## Exercise:
Please tally the lines in the data below that include the string "DSEFERQRKEAYQQMMEAAKKGDEQGVIKAFVKHLDENAVSPEQMEVYIEQLEKALDYYDKNQ", and reply with only the total.
Given records START
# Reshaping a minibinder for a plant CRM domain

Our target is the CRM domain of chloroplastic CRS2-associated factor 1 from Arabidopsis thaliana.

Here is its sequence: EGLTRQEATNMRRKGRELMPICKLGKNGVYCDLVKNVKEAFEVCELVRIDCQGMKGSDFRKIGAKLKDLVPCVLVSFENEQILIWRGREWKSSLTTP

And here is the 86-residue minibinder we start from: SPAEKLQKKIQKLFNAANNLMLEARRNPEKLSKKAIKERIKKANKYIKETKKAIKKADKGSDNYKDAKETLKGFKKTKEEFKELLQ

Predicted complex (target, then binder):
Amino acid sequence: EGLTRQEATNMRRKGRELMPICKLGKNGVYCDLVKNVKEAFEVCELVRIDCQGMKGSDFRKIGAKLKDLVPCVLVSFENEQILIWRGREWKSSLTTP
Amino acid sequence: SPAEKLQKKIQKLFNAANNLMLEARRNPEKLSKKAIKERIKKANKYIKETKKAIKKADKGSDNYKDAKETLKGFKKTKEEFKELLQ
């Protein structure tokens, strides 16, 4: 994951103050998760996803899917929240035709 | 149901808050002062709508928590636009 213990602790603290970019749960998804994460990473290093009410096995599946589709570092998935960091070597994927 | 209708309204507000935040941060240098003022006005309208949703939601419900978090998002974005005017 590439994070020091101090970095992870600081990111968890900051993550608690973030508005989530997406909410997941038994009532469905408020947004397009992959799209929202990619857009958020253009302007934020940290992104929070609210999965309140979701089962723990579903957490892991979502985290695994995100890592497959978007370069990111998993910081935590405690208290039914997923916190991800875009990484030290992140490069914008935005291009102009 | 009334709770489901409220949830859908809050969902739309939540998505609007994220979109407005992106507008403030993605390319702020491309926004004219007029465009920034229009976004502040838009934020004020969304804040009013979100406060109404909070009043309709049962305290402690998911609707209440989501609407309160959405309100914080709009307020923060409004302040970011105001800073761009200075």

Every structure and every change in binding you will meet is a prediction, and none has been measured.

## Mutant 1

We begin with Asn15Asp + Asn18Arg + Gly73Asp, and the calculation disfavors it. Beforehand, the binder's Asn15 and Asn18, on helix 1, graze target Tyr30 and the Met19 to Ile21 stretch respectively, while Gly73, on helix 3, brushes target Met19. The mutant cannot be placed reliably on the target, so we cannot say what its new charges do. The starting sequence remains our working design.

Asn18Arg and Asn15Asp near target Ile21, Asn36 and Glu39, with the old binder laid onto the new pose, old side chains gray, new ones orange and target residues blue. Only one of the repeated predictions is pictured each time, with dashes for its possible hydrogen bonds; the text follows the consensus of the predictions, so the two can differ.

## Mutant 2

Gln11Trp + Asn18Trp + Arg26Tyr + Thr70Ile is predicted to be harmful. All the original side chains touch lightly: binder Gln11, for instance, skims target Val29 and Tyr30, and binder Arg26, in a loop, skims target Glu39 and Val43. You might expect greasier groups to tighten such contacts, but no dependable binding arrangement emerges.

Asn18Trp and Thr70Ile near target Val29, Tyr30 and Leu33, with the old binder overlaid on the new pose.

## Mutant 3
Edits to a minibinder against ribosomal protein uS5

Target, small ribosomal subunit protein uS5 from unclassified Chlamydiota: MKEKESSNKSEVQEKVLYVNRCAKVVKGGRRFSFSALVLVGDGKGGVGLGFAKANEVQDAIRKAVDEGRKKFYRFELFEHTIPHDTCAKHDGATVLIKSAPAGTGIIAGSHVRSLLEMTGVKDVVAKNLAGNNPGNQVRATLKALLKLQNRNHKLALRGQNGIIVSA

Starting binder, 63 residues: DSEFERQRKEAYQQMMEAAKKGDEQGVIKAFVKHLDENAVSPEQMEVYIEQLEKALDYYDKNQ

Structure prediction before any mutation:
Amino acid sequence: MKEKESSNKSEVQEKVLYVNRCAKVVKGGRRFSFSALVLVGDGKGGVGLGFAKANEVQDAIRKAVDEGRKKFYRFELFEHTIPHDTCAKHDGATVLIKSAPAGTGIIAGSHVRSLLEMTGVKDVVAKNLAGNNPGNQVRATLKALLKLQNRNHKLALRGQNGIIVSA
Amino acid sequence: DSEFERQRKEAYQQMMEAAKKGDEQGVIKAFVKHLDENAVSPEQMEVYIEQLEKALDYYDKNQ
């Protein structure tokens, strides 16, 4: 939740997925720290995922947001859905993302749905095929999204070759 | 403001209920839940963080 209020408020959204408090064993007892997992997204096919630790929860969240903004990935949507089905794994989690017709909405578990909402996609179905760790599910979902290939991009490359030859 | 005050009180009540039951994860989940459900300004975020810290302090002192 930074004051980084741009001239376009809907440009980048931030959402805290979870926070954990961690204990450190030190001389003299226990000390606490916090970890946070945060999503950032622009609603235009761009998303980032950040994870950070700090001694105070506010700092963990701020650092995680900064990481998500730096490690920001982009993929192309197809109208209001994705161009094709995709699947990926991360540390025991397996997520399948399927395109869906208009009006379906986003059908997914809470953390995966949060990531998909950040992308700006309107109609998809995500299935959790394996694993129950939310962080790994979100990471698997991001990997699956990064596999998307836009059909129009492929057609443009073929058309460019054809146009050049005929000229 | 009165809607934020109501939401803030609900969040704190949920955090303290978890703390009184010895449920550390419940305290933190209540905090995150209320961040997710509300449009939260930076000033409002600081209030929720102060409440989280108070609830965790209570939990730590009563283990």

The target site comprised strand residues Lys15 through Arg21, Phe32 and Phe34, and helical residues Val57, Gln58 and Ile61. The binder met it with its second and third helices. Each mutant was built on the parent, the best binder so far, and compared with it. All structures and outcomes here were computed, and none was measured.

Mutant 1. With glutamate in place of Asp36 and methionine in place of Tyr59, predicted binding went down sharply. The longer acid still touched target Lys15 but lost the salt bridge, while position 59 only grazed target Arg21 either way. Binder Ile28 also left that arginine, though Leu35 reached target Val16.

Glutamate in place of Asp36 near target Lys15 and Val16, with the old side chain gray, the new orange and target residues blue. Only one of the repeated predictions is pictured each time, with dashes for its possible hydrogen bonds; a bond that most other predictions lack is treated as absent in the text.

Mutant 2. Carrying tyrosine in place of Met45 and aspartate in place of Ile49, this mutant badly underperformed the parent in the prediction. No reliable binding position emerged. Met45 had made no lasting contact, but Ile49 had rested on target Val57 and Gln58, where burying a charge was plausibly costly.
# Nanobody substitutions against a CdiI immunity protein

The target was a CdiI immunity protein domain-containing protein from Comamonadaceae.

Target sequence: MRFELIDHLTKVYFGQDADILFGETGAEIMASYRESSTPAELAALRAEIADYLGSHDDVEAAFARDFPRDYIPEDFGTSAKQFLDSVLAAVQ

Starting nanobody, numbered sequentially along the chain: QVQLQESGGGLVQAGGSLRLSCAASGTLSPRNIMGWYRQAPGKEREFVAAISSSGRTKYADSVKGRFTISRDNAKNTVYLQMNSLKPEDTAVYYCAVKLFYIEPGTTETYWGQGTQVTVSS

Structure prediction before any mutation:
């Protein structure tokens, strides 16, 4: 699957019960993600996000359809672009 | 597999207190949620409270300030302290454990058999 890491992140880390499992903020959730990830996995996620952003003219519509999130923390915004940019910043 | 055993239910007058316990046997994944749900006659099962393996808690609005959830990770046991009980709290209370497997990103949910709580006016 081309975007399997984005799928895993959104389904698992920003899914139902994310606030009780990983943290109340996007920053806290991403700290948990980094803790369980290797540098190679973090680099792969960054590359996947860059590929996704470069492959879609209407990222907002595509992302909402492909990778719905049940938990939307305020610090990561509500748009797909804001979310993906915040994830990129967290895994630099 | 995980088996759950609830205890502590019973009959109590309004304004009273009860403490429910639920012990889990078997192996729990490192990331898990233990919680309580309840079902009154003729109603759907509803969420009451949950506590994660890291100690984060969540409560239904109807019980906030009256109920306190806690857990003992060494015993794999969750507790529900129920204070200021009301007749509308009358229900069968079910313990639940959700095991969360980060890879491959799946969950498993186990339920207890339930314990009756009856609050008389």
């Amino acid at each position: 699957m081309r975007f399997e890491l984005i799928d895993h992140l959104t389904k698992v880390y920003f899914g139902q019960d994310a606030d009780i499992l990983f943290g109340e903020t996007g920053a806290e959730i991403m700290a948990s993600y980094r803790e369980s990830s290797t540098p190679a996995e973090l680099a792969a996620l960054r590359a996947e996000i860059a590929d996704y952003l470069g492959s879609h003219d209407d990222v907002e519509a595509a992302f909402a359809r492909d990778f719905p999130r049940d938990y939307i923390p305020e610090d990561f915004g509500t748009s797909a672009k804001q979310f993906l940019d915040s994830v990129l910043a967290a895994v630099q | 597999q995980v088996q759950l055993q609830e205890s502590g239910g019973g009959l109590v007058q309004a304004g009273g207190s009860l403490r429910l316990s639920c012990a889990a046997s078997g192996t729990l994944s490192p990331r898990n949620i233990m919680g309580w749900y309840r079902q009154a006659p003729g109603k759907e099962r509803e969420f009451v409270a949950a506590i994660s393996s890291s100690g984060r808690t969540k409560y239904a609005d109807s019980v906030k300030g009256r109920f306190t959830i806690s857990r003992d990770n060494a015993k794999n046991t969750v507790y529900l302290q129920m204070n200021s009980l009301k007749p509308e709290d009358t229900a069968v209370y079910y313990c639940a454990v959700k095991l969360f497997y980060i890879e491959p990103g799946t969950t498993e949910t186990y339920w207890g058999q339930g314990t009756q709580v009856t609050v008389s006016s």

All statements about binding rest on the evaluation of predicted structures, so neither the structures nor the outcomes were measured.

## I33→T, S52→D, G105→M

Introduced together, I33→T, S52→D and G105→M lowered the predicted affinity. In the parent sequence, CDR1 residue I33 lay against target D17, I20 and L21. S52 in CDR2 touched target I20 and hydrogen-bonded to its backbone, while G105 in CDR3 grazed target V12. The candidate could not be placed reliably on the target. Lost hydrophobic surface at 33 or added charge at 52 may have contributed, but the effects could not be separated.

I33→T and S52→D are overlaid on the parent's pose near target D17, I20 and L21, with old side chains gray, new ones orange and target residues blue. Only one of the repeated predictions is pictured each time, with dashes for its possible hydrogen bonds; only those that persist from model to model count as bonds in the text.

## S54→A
Given records END
## Answer below:
2